Но тут его печальные мысли были прерваны звуками музыки в соседнем саду. Оркестр играл "Полонез" Огиньского; рассказывали, что композитор в этой пьесе хотел выразить ощущения человека, который под влиянием отчаяния решается на самоубийство, а затем внезапно чувствует в себе достаточно мужества, чтобы остаться жить. Герман подошел к окну и задумчиво слушал звуки музыки, которая так гармонировала с его душевным состоянием, в ней находил он отголоски пережитых им ощущений. Все спокойнее и радостнее становилось у него на сердце, в нем проснулось смутное сознание, что не все кончено для него и счастье опять улыбнется ему…

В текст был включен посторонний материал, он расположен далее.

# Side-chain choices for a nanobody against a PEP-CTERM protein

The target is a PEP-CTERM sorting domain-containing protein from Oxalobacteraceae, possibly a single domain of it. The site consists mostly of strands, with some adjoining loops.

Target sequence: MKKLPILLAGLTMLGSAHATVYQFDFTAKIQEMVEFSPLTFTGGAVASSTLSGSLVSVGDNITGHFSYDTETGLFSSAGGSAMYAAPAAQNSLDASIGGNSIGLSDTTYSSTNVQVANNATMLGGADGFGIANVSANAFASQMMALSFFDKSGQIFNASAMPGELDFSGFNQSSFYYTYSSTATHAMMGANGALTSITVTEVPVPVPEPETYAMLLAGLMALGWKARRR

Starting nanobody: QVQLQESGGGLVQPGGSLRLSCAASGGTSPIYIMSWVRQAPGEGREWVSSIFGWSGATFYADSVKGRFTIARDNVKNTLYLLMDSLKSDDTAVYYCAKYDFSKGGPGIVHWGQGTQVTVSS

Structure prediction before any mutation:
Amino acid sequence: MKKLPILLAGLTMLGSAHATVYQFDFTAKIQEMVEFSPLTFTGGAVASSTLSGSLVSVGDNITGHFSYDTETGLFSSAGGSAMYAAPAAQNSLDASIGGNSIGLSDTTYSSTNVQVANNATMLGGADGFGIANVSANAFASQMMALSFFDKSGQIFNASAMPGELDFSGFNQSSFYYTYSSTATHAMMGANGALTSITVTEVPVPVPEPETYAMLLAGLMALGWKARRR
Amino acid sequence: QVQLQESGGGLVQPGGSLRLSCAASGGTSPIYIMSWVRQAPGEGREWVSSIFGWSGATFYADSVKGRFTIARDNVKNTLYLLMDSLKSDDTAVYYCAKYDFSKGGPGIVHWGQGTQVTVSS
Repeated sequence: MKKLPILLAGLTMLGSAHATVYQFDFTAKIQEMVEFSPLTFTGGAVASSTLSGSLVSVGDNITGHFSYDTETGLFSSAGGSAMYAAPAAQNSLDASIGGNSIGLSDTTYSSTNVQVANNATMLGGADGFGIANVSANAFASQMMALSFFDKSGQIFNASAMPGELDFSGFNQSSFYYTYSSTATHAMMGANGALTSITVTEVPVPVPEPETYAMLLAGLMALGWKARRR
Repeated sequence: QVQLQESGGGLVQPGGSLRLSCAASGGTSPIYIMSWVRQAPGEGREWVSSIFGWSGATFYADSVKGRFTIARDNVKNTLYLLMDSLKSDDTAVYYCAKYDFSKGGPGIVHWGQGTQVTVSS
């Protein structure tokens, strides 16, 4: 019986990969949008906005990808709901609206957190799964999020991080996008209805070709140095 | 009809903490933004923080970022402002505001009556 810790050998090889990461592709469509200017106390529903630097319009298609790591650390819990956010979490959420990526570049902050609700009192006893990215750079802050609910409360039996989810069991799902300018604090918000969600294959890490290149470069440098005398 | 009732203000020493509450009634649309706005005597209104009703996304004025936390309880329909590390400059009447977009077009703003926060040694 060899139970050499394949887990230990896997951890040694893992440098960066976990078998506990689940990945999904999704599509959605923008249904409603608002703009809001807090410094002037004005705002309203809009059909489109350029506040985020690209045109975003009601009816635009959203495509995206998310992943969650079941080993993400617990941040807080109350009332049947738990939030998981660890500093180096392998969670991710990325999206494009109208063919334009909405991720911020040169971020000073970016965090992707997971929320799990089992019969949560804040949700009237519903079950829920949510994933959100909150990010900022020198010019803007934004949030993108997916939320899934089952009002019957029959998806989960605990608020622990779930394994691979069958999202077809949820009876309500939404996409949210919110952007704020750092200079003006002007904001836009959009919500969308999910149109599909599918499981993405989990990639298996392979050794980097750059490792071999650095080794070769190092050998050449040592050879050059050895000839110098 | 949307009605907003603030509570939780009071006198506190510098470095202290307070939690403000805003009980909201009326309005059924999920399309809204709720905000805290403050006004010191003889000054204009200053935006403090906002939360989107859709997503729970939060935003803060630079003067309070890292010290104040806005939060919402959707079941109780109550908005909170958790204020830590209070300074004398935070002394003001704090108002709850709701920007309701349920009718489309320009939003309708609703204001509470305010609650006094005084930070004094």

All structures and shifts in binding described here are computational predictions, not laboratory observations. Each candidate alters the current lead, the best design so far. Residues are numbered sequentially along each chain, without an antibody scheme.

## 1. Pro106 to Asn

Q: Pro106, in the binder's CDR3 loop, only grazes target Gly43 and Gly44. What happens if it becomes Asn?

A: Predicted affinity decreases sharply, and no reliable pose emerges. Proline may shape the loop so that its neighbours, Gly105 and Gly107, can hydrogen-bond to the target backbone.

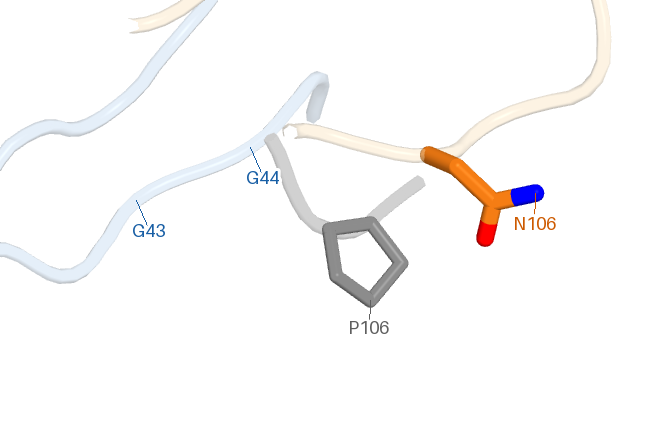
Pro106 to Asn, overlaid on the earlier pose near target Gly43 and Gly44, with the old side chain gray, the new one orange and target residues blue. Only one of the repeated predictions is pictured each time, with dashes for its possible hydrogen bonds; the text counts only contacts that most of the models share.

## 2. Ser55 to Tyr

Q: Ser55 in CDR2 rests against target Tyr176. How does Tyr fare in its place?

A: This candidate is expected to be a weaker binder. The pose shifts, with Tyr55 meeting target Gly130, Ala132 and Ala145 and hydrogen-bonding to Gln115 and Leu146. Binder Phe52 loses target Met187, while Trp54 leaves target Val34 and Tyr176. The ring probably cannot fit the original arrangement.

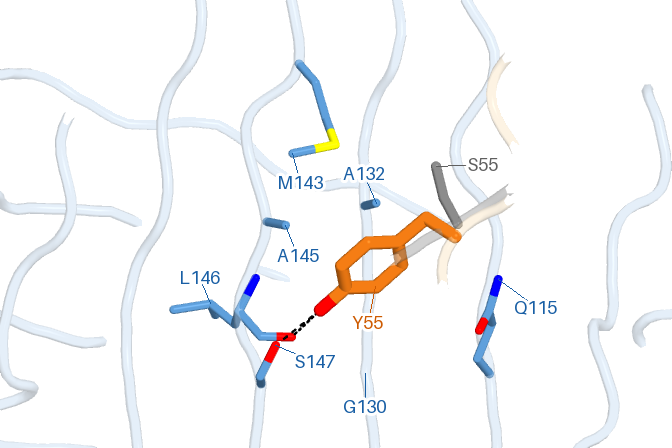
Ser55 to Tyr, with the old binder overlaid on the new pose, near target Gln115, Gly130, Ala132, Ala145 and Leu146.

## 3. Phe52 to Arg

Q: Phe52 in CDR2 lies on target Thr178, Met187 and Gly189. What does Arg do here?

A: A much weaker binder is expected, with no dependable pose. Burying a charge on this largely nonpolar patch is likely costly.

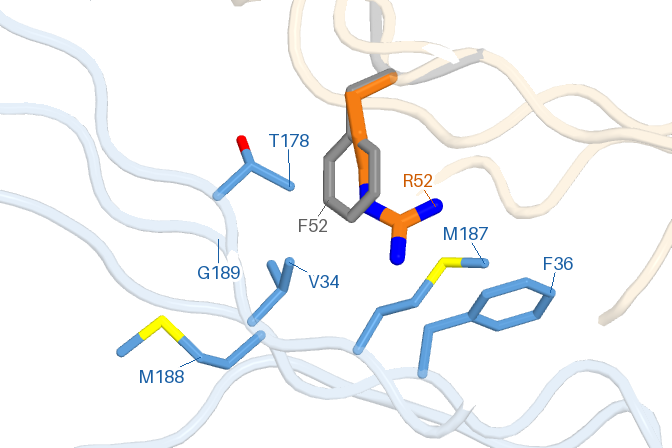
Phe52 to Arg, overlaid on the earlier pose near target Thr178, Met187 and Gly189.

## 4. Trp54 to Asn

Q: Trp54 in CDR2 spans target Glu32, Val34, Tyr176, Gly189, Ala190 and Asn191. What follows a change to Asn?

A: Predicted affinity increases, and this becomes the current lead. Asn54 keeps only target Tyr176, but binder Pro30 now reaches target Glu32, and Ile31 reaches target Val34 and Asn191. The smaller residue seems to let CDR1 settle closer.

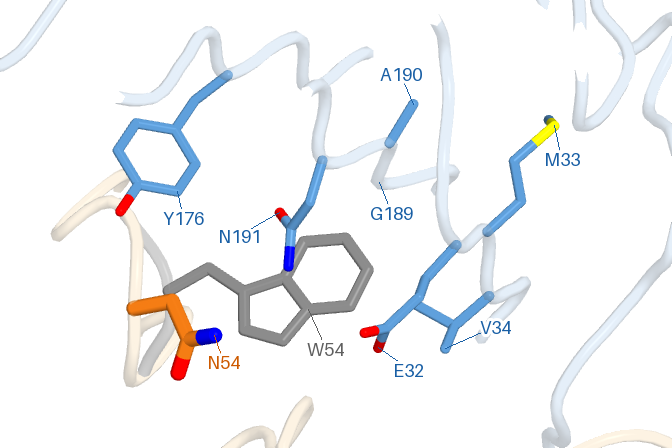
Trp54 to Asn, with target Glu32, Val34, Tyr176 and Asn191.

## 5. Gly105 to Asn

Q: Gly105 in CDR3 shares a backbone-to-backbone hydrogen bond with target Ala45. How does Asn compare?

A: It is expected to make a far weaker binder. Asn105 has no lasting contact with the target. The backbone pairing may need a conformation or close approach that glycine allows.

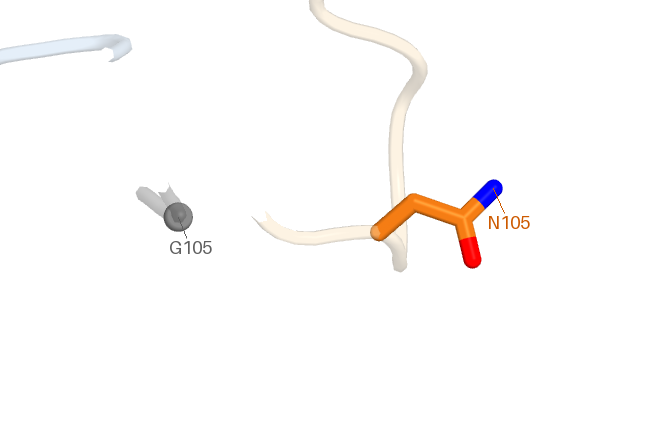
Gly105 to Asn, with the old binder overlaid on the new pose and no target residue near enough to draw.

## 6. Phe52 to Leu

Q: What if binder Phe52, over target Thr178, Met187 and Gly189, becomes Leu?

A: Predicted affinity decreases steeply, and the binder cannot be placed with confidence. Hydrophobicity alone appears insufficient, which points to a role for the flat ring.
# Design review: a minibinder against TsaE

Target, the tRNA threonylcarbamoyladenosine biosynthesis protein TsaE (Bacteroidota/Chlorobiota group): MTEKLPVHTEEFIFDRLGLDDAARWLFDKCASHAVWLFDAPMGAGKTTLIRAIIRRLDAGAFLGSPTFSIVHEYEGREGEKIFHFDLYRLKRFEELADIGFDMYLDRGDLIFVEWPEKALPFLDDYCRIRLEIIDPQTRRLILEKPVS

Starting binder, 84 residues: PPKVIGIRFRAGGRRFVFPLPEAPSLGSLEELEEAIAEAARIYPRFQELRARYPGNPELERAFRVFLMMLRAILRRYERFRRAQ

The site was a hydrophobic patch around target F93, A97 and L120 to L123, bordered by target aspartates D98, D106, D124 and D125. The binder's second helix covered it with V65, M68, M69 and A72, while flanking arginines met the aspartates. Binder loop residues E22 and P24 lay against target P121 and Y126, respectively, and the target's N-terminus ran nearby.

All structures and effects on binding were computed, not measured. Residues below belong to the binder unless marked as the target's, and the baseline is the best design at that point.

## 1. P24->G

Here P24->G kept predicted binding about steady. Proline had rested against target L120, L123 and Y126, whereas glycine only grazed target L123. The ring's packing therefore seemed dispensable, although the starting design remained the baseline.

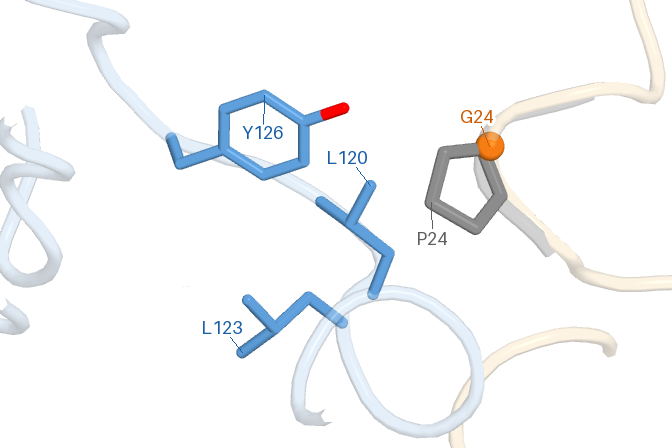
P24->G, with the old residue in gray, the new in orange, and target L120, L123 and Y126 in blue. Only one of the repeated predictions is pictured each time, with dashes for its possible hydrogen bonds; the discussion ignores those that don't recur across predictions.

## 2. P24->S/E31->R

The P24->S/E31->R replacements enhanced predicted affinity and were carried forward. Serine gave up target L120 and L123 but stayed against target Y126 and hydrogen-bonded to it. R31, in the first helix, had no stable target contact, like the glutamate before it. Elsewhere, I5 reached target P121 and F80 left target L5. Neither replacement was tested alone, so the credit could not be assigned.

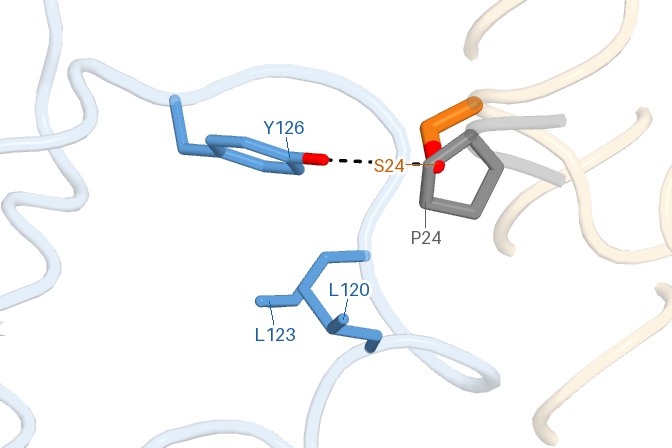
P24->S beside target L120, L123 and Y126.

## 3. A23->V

Между тем за горами собирались тучи, с двух сторон засверкала молния, но грома еще не было слышно, мертвящая тишина царила в воздухе, изредка прерываемая легкими порывами ветра. Но вот раздался первый удар грома, начал накрапывать дождь, который скоро перешел в ливень. Разом опустели улицы и смолкла музыка.
Герман закрыл окно и зажег свечу, чтобы прочесть записку баронессы Бюлов, переданную ему Луизой, о которой он случайно вспомнил в эту минуту. Письмо было адресовано Луизе: баронесса просила свою приятельницу сообщить Герману, что ее муж принимает участие в его судьбе и советует ему сделать визит историку Миллеру, который будет заранее предупрежден относительно этого и, вероятно, не откажет господину доктору в своем покровительстве.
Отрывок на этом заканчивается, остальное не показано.